• [Description of the task] Could you filter the data below down to the lines that hold the word "acid"?

• [Information provided]
::::::
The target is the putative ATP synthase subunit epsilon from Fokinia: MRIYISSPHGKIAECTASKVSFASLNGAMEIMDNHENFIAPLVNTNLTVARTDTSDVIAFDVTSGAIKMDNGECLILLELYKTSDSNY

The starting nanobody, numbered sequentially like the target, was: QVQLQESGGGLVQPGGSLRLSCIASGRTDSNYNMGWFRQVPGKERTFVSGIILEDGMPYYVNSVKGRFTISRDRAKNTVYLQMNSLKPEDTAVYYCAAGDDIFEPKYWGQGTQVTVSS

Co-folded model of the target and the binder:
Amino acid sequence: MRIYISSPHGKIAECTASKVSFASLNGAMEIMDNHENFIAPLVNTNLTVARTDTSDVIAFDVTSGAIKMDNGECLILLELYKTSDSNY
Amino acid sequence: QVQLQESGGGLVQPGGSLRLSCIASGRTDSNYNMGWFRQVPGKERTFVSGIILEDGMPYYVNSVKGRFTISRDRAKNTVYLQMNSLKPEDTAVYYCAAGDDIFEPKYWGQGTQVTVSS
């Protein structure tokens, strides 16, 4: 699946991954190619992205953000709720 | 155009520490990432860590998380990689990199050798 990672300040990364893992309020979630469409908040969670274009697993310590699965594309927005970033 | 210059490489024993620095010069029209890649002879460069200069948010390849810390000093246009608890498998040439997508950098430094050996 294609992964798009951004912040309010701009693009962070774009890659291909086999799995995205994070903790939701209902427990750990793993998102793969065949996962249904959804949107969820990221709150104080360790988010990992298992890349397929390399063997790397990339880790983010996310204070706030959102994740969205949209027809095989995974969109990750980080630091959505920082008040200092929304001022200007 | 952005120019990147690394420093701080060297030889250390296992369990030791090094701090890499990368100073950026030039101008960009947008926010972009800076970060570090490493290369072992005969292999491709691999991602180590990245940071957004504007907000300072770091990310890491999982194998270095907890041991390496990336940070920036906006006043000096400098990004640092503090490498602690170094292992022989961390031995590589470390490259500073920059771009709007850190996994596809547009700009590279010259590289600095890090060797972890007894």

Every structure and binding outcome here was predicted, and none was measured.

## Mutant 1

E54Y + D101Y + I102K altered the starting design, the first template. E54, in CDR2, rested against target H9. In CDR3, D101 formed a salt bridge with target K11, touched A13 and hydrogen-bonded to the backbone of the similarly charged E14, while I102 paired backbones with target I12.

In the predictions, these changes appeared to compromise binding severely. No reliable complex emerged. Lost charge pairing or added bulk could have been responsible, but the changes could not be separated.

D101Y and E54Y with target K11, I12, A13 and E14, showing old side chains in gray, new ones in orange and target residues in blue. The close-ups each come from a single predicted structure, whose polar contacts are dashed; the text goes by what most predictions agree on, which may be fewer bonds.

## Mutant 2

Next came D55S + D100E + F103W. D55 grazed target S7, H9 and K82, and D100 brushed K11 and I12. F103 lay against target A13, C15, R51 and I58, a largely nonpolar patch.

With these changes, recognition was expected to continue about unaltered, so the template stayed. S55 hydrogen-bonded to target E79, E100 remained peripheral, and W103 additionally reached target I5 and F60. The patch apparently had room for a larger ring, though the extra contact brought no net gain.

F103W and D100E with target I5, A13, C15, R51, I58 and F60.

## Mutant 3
::::::
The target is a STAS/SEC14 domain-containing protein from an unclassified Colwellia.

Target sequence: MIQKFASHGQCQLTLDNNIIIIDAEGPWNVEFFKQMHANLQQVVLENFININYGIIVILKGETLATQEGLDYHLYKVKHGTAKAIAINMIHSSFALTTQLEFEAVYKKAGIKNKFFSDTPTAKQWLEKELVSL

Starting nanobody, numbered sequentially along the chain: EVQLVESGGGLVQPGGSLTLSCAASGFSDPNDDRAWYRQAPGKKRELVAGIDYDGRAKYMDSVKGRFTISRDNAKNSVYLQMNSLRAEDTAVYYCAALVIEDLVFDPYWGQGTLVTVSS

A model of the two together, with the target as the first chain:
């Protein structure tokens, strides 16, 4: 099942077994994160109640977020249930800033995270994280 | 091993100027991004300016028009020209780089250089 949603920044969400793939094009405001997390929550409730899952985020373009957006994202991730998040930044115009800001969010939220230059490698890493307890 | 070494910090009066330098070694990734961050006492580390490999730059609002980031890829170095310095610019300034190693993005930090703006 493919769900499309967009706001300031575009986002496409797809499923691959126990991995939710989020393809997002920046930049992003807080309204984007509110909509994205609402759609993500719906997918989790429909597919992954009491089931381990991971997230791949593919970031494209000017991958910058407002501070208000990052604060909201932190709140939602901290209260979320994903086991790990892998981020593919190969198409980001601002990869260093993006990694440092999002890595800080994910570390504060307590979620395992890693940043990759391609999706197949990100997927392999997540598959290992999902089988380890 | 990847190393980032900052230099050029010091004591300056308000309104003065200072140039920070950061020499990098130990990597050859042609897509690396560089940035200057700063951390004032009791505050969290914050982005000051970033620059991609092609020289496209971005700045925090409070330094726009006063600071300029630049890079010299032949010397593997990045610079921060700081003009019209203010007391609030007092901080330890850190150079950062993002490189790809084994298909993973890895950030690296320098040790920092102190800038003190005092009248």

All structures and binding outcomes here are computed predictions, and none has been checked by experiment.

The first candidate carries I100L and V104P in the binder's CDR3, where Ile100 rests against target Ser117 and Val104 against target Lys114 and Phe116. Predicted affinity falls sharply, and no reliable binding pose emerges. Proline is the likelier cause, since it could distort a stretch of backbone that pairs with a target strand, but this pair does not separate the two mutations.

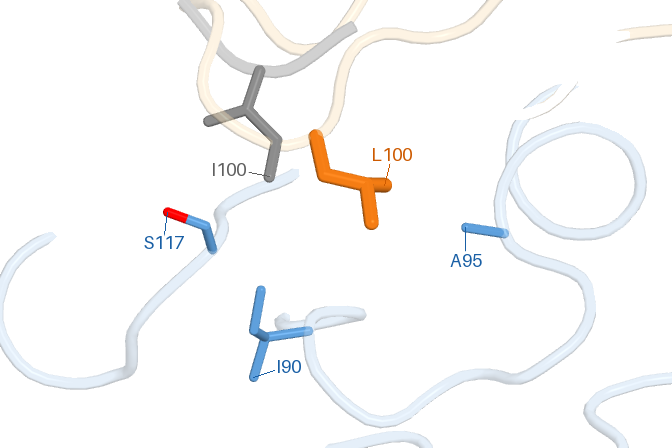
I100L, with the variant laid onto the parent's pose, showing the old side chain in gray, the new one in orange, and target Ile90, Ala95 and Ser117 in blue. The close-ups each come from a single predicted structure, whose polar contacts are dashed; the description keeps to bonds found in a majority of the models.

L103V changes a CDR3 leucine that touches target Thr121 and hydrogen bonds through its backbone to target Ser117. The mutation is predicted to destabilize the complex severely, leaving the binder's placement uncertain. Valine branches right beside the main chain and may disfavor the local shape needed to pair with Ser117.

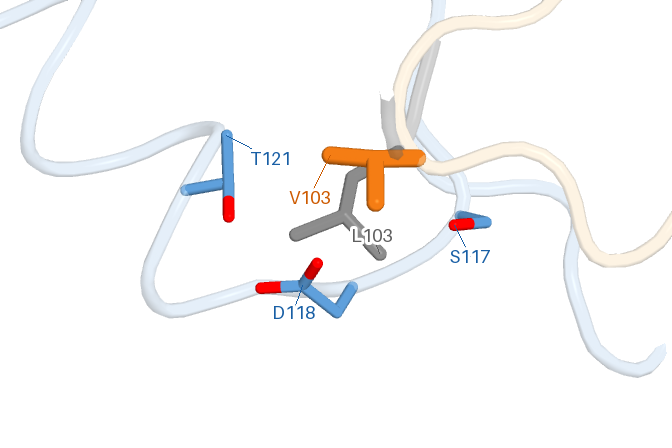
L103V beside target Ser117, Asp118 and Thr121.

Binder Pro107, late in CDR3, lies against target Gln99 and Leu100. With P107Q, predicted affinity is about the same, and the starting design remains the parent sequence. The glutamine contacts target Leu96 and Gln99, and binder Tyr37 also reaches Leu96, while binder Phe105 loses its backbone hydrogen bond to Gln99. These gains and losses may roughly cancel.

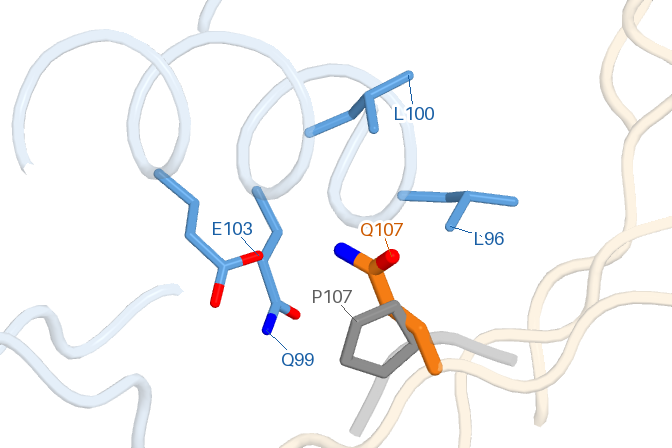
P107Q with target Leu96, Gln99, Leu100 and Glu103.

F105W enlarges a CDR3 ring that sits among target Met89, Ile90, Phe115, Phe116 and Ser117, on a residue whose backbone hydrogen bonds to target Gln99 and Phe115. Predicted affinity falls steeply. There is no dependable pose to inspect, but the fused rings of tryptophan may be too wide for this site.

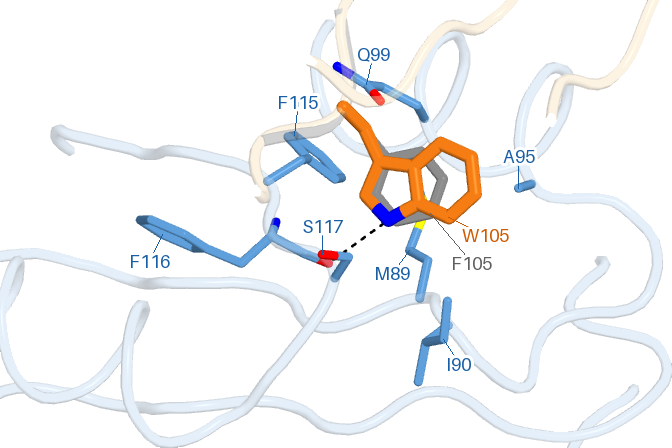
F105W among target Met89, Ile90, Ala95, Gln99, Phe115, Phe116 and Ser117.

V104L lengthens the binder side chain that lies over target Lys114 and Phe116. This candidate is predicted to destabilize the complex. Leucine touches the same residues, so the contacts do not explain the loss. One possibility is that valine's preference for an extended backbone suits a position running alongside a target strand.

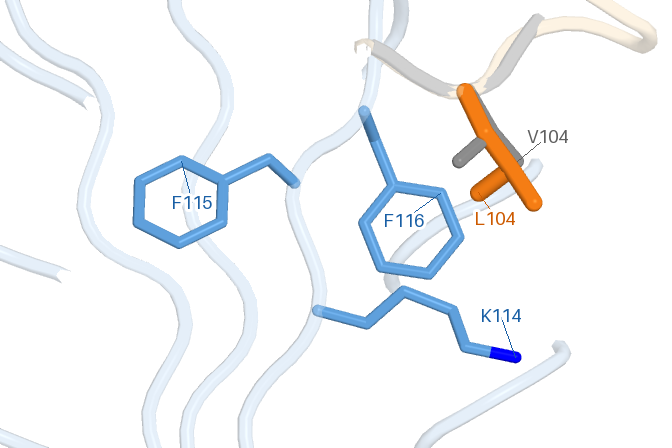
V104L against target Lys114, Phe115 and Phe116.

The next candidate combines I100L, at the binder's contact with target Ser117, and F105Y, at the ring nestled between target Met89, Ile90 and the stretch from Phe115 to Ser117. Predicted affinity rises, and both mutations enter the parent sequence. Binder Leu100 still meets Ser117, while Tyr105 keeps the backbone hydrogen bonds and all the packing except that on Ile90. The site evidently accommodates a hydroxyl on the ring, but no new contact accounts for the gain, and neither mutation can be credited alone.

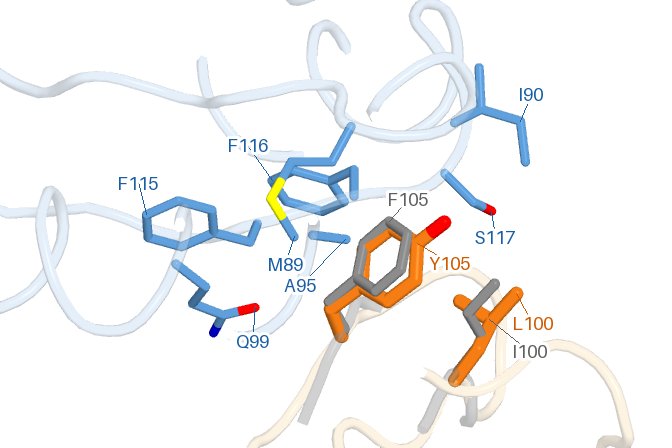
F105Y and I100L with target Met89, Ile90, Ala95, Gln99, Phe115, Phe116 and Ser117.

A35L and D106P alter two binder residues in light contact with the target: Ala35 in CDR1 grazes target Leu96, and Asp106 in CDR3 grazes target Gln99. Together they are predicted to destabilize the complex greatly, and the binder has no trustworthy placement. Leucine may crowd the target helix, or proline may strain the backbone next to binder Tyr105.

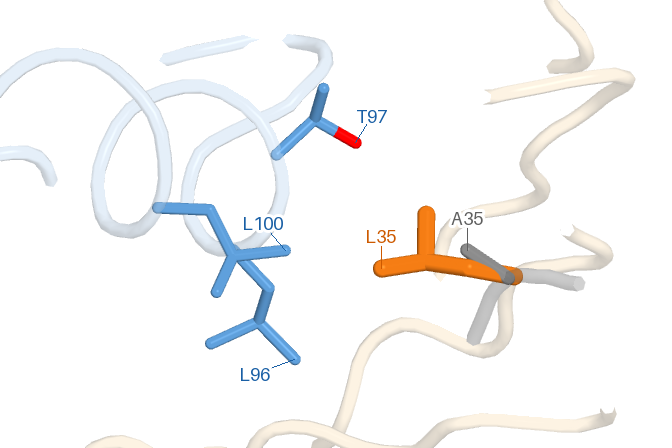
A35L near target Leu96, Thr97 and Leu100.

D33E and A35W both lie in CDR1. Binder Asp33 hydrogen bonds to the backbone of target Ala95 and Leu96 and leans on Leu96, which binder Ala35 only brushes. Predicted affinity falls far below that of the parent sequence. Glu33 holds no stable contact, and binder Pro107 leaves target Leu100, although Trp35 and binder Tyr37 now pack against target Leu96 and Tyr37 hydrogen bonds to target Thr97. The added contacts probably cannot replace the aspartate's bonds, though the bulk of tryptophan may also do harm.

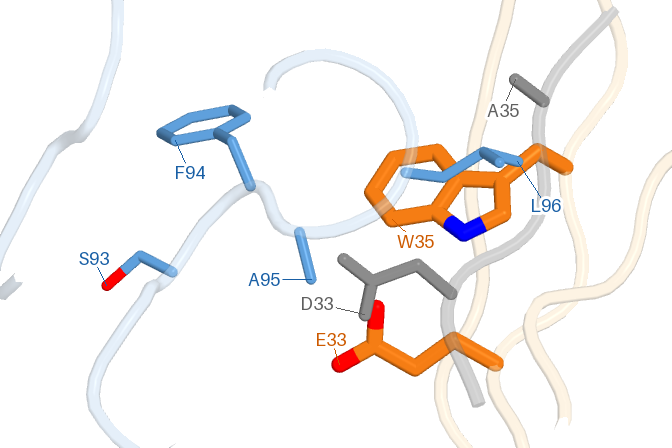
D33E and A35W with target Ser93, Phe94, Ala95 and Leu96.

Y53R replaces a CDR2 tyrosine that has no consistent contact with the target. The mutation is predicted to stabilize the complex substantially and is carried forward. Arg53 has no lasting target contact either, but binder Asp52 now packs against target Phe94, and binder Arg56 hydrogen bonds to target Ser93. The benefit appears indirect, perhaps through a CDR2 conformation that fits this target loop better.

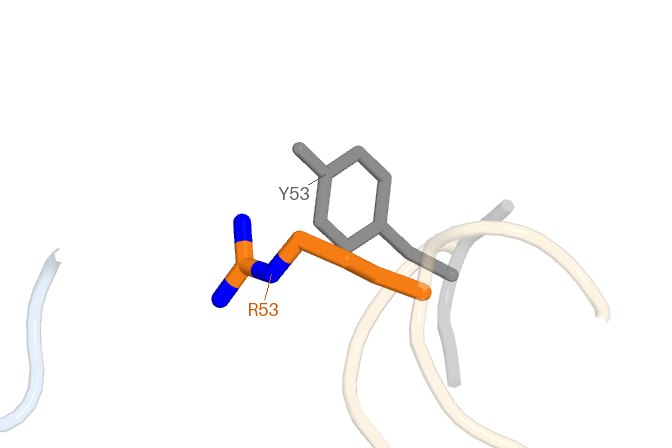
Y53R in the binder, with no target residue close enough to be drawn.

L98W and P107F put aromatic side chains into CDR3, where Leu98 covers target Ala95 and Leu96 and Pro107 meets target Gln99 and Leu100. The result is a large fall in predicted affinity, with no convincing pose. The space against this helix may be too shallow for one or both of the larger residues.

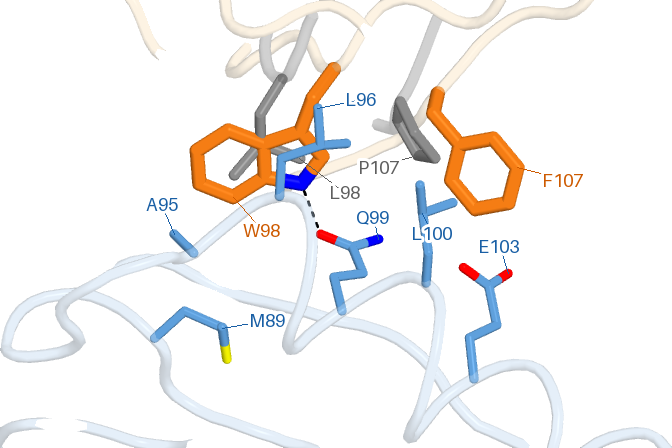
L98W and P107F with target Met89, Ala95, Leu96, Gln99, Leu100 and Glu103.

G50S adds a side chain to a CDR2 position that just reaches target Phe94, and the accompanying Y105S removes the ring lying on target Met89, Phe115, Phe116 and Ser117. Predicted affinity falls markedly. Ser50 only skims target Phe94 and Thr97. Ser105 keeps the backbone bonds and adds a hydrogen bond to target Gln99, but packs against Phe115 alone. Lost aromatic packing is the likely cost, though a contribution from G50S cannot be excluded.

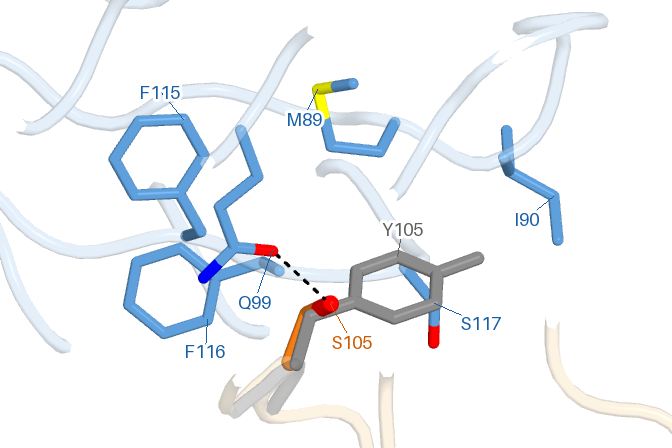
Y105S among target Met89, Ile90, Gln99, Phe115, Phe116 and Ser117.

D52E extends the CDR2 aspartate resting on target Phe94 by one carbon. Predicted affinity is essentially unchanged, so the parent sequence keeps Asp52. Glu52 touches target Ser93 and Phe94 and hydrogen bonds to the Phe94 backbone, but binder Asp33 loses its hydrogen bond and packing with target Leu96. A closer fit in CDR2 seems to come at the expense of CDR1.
::::::
• [Exercise output]
Amino acid sequence: MRIYISSPHGKIAECTASKVSFASLNGAMEIMDNHENFIAPLVNTNLTVARTDTSDVIAFDVTSGAIKMDNGECLILLELYKTSDSNY
Amino acid sequence: QVQLQESGGGLVQPGGSLRLSCIASGRTDSNYNMGWFRQVPGKERTFVSGIILEDGMPYYVNSVKGRFTISRDRAKNTVYLQMNSLKPEDTAVYYCAAGDDIFEPKYWGQGTQVTVSS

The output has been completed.